The most important monument of the city of the painter El Greco is the Gothic cathedral, which rises with its five naves exactly where the main mosque of the city once stood. The cloister obliterates the traces of the former Jewish market. Due to a building activity that lasted more than two centuries, the main church of the city – after Seville, the second largest in Spain – combines a wide variety of architectural styles: here Gothic pointed arches and mighty bundle pillars, there ornamental Plateresque exuberance at the entrance to the chapter house and finally highly Gothic drama in the scenes of the high altar. A jewel is the precious cathedral treasure with a gold-plated silver custodia almost four meters high, which is carried through the city during the annual Corpus Christi procession; The important collection of paintings in the sacristy is splendid, primarily preserving works by El Greco, Goya and Velázquez for posterity. El Greco, buried in eternal rest in San Torcuato, is present all over the city with his visionary works that are captivating with their dramaturgical lighting and image division. One of his most famous paintings, “Burial of the Count of Orgaz” (1586), the union of a realistic portrait with a depiction of heavenly apparition, is in a chapel at the rear of the Church of Santo Tomé.

The most important evidence of Jewish culture are the synagogue “Santa María la Blanca” consecrated to the church – the blood of the pogroms of 1405 on the walls – and the “Sinagoga del Tránsito”, which belonged to the residential palace of the treasurer of the Castilian king Pedro the Cruel. The most important Muslim legacies are the “Santo Cristo de la Luz” mosque, a jewel of Arab architecture, consecrated to a church, built from bricks and decorated with broken brick patterns, and the so-called “Moorish workshop” (“Taller del Moro”), an incompletely preserved palace with filigree patterns cut in plaster as elaborate wall decorations.

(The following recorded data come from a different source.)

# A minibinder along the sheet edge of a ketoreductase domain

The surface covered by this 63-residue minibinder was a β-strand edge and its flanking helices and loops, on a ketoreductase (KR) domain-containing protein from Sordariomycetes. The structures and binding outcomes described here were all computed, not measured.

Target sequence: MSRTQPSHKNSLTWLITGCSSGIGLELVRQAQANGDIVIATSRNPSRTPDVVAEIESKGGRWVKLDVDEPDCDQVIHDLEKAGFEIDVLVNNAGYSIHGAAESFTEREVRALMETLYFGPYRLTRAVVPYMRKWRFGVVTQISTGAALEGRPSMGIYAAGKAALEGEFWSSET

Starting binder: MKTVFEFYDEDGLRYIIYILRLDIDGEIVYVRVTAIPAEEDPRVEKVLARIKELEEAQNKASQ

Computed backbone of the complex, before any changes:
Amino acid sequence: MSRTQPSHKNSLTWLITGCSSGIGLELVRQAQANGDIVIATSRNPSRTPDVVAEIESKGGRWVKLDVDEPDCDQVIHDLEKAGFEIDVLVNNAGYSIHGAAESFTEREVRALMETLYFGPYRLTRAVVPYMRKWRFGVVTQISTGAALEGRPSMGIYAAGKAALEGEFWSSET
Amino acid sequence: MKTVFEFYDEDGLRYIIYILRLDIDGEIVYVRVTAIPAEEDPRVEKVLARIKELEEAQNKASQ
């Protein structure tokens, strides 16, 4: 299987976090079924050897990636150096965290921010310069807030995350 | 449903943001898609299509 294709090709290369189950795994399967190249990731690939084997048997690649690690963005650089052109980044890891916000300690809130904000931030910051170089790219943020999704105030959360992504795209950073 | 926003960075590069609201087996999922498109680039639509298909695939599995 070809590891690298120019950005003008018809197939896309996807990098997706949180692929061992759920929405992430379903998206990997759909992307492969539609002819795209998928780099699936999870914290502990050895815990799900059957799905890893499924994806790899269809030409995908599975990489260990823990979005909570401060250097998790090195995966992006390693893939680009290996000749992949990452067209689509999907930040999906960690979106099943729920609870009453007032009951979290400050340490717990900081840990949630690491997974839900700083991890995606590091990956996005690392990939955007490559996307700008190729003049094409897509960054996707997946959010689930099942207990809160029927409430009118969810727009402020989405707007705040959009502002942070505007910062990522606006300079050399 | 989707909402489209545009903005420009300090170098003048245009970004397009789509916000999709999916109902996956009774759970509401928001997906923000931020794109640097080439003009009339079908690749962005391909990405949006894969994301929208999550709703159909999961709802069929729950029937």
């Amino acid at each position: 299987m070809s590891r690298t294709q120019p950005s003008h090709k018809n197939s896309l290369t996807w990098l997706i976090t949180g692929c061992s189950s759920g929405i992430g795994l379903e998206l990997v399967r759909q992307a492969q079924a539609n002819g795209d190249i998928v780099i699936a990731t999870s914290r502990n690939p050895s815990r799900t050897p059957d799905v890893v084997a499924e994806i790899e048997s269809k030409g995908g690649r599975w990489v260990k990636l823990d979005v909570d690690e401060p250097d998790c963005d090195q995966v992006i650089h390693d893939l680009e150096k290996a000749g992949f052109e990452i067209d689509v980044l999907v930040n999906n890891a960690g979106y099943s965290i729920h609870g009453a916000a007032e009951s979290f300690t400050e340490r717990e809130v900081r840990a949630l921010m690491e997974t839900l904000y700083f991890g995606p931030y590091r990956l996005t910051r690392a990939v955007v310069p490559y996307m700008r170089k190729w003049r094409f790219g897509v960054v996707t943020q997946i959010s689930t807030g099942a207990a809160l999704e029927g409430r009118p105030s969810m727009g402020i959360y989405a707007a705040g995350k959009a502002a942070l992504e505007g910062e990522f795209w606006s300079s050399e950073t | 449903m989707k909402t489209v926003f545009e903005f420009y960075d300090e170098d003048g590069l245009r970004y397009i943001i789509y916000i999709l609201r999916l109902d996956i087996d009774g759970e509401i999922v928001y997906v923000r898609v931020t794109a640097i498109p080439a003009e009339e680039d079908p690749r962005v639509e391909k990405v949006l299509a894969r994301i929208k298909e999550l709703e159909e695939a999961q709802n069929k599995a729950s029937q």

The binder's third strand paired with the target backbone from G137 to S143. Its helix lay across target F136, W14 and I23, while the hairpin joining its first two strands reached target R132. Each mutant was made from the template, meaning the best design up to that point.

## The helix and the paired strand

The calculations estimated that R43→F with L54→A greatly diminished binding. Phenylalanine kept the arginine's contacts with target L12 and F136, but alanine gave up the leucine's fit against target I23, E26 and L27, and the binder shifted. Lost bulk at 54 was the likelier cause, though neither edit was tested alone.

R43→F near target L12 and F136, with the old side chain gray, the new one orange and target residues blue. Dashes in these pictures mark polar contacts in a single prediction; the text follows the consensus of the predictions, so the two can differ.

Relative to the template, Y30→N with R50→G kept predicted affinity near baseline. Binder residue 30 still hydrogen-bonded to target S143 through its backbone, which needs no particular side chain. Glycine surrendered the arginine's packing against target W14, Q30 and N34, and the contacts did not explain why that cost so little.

The extent to which all these cultures mix in Toledo is illustrated by the bridges, city walls and city gates that have been destroyed several times and rebuilt on old foundations, some of which go back to Roman and Gothic, but above all to Arab builders. The only exception is the city gate “Puerta Nueva de Bisagra” decorated with a double-headed eagle, the triumphal arch of the Habsburg emperor Charles V.